I hope you enjoy the recipe if you try it, Chris!
We love you Erin! This is delicious. Your cookbook is fabulous. We are also giving your Well Plated
cookbook to a few family members for Christmas. The time and effort you put into creating your recipes, rewards us with a healthy and tasty meal that makes us want to try the next one! And the tips for storing leftovers are a helpful added feature. Have a great Christmas Erin ! Pam and Scott
This comment MADE my day, Scott! Thank you for sharing this kind review and for your support of my book!
Thank you Erin! I had tried oven baked fried chicken before and it came out horrible, but this recipe came out so good and crispy even my picky family members liked it. Thank you again for the great recipe.
I’m so happy that you enjoyed it, Nicole!

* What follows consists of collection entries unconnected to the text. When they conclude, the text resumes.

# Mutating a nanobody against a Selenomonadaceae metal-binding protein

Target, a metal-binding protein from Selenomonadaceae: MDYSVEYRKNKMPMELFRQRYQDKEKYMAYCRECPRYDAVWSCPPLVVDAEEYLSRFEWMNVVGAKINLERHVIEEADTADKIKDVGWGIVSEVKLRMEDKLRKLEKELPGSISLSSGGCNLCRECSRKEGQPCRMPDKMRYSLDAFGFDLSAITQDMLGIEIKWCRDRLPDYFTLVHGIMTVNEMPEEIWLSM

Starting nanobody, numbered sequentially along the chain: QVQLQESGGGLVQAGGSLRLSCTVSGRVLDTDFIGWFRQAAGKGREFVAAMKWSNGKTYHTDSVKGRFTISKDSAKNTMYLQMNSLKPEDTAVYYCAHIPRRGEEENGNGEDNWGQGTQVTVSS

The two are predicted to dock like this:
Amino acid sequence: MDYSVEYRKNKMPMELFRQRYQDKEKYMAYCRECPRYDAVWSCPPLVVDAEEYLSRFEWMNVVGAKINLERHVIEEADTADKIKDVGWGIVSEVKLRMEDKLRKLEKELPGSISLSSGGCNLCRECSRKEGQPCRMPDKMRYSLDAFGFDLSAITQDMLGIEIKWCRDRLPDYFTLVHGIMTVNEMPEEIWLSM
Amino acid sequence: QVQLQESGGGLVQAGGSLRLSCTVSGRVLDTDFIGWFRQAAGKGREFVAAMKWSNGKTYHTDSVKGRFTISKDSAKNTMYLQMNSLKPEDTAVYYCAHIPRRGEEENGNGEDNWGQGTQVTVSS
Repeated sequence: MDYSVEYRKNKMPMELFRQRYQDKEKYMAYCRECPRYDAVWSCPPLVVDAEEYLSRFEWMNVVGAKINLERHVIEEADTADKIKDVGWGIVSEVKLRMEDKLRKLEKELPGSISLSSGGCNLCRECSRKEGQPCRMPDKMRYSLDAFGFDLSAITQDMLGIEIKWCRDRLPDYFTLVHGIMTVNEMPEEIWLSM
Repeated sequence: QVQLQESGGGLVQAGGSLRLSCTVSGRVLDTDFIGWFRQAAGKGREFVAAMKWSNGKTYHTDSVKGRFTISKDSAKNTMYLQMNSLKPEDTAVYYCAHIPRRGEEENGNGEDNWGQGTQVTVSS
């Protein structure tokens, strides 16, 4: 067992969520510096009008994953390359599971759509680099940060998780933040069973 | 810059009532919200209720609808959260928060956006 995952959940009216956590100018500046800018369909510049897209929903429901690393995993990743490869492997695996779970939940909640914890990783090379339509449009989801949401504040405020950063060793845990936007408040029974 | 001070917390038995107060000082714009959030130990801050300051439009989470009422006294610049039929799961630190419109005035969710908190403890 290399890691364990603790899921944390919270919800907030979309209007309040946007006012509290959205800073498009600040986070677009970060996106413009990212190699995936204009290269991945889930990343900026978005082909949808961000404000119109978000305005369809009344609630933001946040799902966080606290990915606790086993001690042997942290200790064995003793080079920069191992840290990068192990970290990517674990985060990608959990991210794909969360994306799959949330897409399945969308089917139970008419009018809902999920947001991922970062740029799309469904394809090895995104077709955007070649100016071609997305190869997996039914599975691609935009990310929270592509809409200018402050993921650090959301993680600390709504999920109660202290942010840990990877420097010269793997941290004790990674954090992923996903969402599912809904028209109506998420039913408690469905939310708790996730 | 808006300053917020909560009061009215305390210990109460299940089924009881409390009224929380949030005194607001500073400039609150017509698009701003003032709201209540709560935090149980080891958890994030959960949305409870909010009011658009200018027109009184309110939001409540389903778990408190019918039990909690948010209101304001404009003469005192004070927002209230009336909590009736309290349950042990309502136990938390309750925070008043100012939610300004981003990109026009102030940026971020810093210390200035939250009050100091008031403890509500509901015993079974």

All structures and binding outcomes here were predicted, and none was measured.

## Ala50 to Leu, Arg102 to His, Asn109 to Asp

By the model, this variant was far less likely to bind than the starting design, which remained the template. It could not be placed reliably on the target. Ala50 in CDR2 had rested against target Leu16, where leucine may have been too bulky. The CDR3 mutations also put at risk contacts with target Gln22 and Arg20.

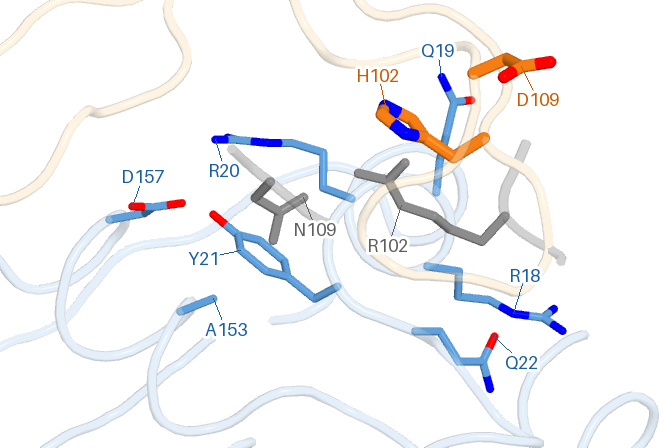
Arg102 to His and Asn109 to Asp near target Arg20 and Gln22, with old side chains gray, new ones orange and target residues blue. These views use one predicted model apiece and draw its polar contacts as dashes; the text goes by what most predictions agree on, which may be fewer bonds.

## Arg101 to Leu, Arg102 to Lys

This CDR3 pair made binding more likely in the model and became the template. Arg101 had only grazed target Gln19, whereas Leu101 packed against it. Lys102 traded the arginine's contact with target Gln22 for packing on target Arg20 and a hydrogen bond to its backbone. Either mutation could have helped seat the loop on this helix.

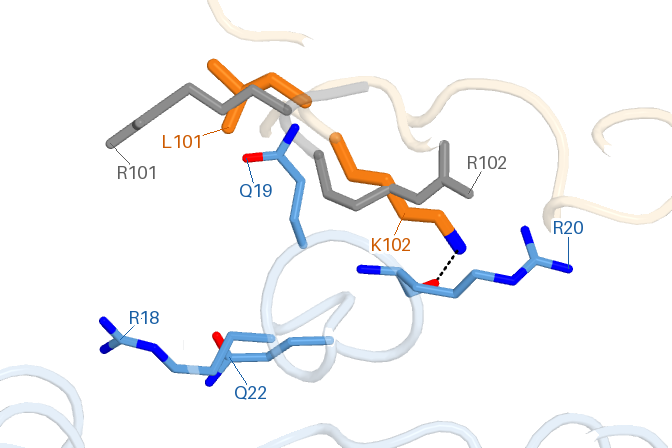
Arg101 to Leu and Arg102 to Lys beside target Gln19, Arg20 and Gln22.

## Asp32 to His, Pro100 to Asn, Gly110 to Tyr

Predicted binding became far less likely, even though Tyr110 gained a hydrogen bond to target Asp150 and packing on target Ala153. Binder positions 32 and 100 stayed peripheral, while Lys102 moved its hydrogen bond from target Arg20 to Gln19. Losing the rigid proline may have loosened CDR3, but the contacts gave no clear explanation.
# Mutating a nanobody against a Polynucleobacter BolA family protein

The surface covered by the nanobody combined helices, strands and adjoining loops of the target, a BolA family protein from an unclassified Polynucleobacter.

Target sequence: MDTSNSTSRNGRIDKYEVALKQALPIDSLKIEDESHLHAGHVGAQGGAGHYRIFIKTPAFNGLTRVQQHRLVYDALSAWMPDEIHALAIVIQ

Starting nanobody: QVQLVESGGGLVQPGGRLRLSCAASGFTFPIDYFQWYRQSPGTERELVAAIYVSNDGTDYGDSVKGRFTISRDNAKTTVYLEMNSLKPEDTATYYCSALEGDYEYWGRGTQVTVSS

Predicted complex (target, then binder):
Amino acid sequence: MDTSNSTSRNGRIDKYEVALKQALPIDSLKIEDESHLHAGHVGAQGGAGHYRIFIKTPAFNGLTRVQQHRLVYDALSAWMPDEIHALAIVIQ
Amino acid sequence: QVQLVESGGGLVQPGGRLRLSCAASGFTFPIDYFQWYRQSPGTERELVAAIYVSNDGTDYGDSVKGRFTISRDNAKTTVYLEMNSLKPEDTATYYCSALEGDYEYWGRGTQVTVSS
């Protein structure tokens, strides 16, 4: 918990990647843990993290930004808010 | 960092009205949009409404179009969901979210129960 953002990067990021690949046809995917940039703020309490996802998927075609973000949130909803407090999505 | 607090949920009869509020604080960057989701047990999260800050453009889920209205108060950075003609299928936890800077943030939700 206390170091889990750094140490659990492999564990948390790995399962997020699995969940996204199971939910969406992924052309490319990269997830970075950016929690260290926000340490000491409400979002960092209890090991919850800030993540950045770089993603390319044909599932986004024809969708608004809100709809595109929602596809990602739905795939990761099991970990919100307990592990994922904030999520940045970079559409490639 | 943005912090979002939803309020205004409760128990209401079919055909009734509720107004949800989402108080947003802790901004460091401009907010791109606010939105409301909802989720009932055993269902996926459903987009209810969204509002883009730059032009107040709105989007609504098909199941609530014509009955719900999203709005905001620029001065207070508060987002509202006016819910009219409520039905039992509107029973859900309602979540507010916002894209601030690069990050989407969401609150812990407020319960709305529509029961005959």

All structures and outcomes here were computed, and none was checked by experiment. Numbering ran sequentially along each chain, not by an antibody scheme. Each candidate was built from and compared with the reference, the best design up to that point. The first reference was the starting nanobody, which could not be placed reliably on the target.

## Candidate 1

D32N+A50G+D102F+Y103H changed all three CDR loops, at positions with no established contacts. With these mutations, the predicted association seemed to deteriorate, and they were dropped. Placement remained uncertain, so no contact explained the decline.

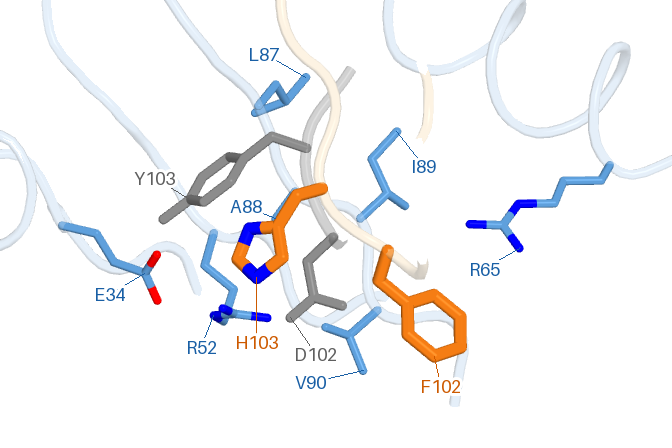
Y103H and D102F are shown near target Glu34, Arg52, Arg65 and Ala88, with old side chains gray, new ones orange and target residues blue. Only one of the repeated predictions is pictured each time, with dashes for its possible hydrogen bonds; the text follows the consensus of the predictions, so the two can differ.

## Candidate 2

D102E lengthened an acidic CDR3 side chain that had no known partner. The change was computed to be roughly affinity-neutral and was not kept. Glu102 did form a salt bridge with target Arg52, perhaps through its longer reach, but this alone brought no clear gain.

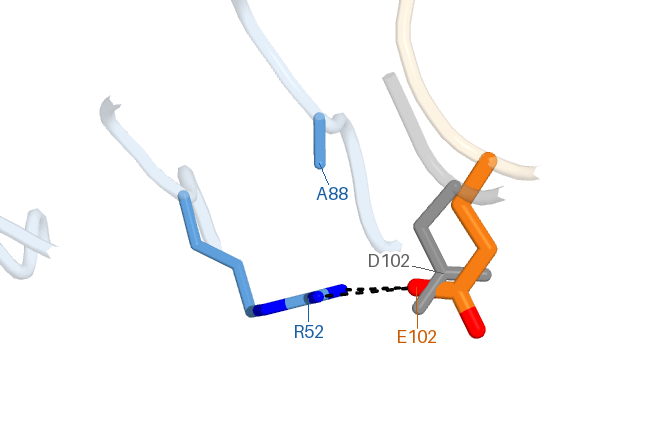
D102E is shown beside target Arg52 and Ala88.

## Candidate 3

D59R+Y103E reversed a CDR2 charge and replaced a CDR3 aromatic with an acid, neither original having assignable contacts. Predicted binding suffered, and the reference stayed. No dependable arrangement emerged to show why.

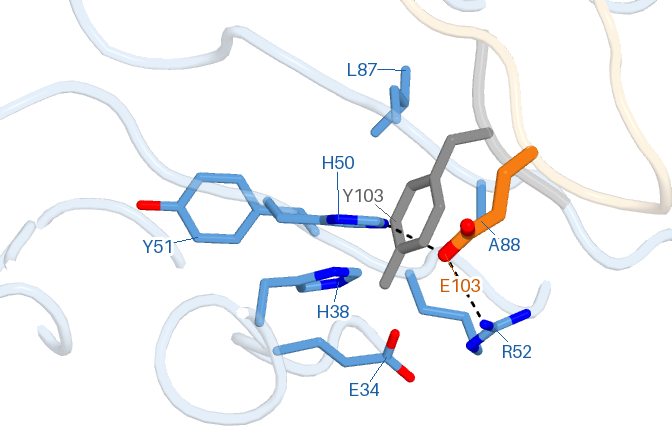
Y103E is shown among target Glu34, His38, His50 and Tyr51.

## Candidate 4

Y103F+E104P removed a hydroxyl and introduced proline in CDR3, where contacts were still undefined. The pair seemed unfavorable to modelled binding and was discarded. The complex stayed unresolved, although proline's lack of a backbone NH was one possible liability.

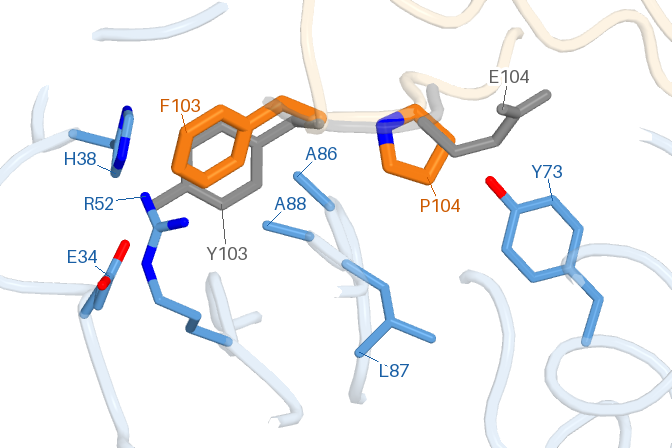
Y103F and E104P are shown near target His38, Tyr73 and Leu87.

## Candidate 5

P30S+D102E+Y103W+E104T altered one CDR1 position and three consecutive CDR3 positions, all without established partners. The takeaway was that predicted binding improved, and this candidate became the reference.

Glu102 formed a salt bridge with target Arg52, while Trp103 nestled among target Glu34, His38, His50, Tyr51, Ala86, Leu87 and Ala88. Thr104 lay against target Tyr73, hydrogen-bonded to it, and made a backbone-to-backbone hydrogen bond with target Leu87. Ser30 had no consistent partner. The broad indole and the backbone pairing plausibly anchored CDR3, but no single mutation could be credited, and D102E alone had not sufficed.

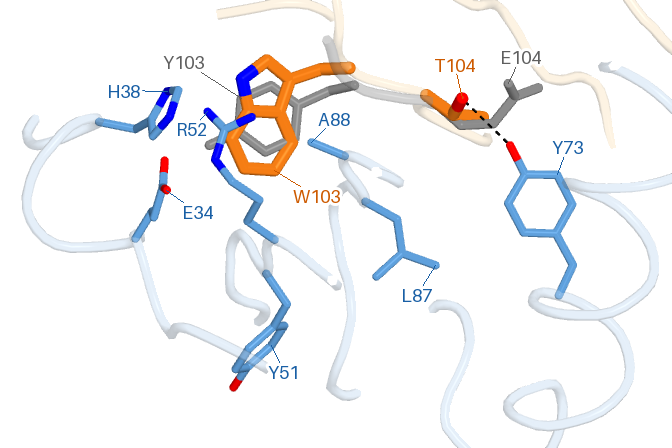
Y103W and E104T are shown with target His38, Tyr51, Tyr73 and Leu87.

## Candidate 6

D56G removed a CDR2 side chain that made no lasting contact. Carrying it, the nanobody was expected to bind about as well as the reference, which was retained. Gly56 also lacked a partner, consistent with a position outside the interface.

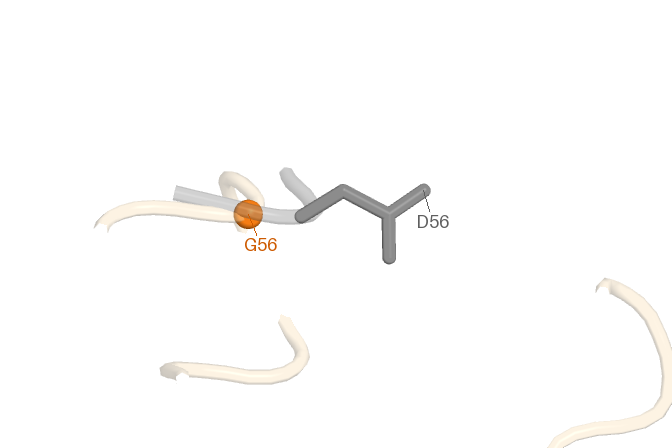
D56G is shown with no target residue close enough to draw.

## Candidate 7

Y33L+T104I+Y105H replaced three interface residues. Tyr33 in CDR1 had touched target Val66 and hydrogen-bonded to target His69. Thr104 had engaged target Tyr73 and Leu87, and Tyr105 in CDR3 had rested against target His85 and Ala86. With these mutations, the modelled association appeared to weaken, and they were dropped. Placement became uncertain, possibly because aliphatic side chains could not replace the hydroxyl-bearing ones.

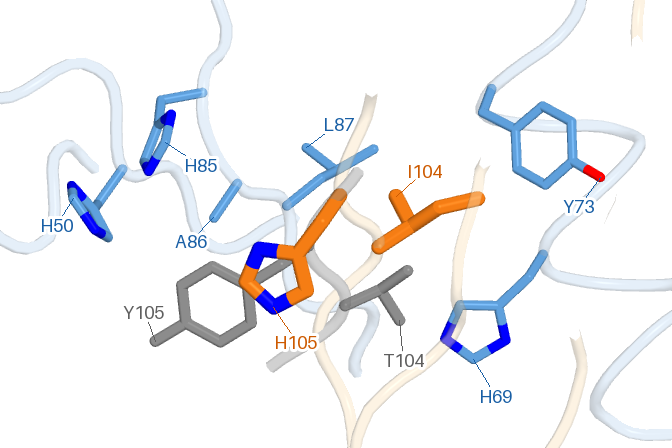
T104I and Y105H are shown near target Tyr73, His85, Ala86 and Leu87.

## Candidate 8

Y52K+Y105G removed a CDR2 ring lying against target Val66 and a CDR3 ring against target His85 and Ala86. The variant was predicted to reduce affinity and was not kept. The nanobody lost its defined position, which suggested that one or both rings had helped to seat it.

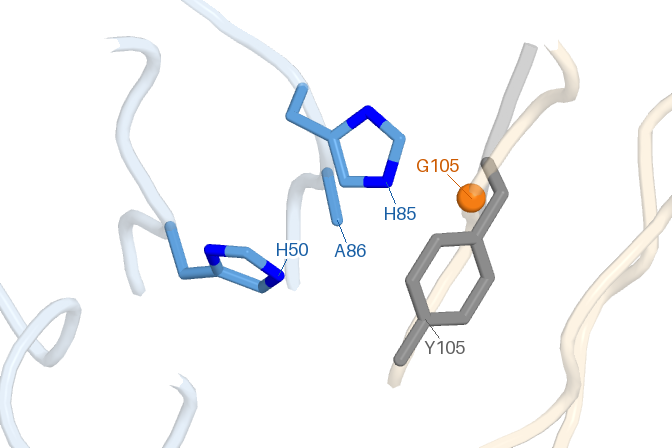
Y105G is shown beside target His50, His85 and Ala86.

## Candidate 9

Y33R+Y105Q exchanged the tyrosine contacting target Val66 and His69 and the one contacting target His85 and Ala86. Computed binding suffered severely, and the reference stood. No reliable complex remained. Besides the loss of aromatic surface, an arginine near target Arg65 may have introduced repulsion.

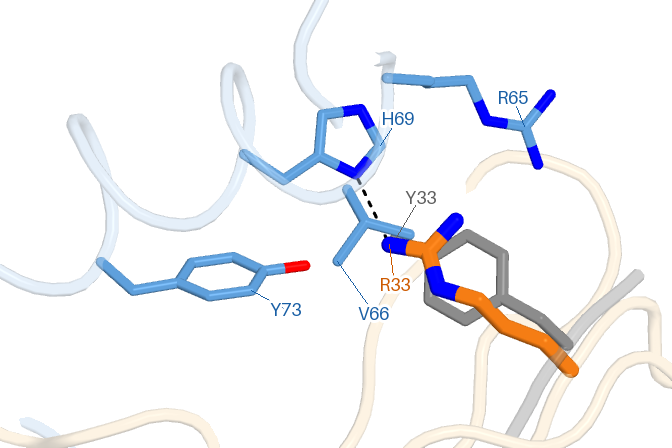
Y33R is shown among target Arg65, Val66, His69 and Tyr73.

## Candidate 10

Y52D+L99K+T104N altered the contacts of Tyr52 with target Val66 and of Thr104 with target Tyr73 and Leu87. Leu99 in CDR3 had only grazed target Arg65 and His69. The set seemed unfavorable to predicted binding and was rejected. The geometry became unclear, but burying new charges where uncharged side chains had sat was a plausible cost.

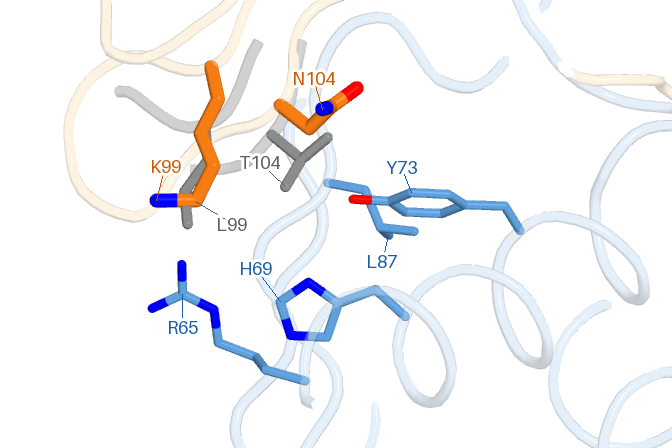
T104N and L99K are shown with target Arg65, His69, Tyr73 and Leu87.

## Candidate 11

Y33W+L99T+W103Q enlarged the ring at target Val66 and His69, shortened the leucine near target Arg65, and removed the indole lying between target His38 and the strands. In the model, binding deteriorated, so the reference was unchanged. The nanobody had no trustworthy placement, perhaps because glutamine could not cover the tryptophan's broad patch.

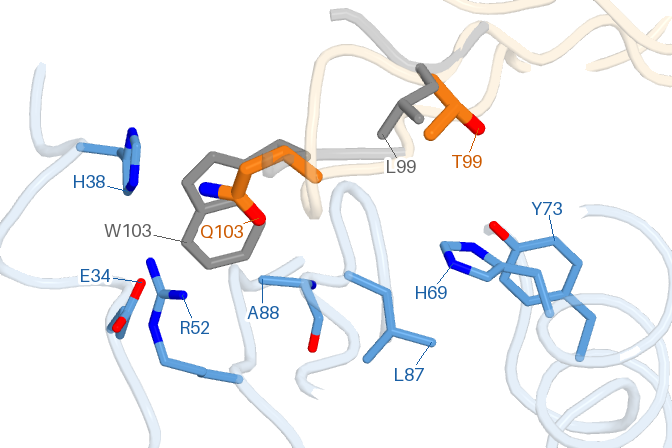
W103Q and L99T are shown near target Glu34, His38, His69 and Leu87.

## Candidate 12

Thank you for sharing this kind review!
Was trying to stay away from fried foods so I decided to try this recipe. Looks delicious here but was highly disappointed afterwards. Followed the recipe to a T. Took it out of the oven and not only wasn’t it cooked all the way through but it looked nothing like the pic. Ended up putting it in the air fryer to finish it up and that’s how it ended up turning out good. I think the pic on here is fake. Won’t try this again with these steps.
I’m sorry this recipe didn’t turn out as you hoped. Unfortunately, it’s so hard to say what might’ve gone wrong without being in the kitchen with you. The baking method has worked well for me (and other readers), so I truly wish it would’ve been a hit for you too!
This recipe turns out great every time I make it, no matter the protein. I’ve used both chicken and chops. A definite keeper!
Hi Lisa! So glad you enjoyed the chicken! Thank you for this kind review!
The buttermilk made the chicken moist and tender and I will use the marinade again. Unfortunately, the cornflakes made the coating overly sweet and my family found it to be unpleasant. The finished chicken didn’t taste anything like traditional fried chicken.
I’m sorry to hear the recipe wasn’t to your taste, Carol. I know it’s disappointing to try a new recipe and not enjoy it. I (and many other readers) have enjoyed it, so I really wish they would’ve been a hit for you too!